Task objective
Check each line of the entries below for the word "nanobody", then state how many lines have it and nothing more.

Dataset items

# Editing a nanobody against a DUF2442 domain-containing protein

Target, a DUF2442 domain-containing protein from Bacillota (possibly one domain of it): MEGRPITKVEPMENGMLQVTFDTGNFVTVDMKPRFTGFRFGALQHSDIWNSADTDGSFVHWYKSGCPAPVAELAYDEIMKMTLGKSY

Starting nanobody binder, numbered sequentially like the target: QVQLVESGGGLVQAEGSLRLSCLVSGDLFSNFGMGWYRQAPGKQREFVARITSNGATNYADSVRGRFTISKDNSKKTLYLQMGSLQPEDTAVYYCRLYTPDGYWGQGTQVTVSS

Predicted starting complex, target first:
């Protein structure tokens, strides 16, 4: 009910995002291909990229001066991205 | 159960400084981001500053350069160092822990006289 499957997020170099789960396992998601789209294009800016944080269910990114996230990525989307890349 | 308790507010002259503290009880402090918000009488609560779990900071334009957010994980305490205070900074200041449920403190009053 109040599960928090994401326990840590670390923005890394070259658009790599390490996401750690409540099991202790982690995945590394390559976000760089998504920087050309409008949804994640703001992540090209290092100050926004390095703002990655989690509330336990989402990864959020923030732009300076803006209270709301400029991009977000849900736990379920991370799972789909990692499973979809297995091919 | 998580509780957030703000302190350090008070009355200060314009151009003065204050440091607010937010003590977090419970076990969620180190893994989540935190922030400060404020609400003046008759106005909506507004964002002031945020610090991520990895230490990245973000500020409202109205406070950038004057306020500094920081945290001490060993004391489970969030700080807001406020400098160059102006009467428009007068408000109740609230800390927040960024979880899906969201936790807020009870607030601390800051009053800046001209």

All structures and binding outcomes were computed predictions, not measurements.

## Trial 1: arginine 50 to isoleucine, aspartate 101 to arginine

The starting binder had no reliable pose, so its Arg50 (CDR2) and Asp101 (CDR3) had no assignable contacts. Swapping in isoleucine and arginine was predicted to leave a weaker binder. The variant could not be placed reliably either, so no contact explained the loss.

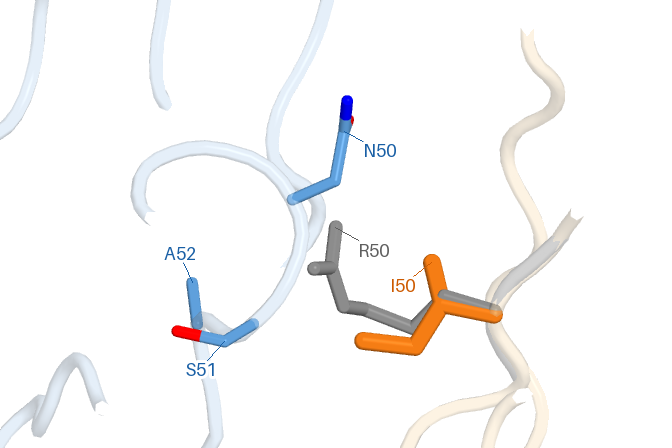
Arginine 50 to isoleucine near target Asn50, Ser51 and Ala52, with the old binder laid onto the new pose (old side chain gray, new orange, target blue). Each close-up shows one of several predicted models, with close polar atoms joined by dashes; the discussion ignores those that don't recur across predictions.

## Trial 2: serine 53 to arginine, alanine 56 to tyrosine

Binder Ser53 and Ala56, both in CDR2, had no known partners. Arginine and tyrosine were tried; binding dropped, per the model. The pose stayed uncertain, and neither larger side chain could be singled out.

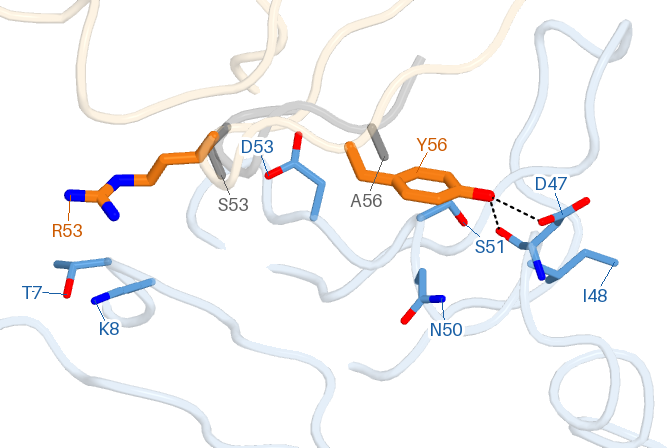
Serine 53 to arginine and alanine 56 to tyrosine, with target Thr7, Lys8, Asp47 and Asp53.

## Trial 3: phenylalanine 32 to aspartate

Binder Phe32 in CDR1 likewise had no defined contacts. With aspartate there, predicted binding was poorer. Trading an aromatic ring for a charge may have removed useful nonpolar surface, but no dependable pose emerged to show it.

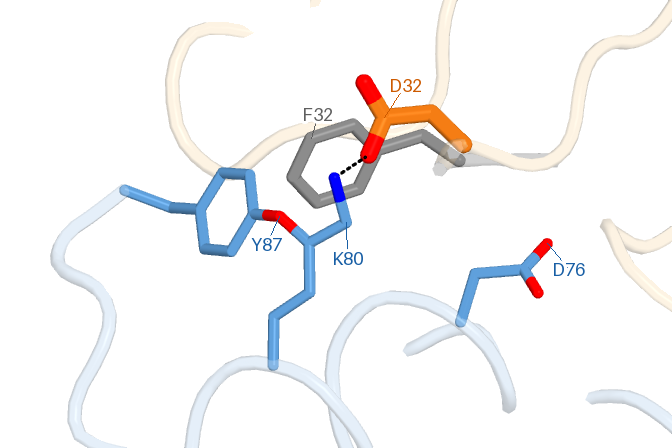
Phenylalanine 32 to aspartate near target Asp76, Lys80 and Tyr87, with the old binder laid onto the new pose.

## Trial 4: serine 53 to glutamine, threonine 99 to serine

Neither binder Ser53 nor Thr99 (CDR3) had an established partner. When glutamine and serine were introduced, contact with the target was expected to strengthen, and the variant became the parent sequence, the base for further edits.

Exercise result
2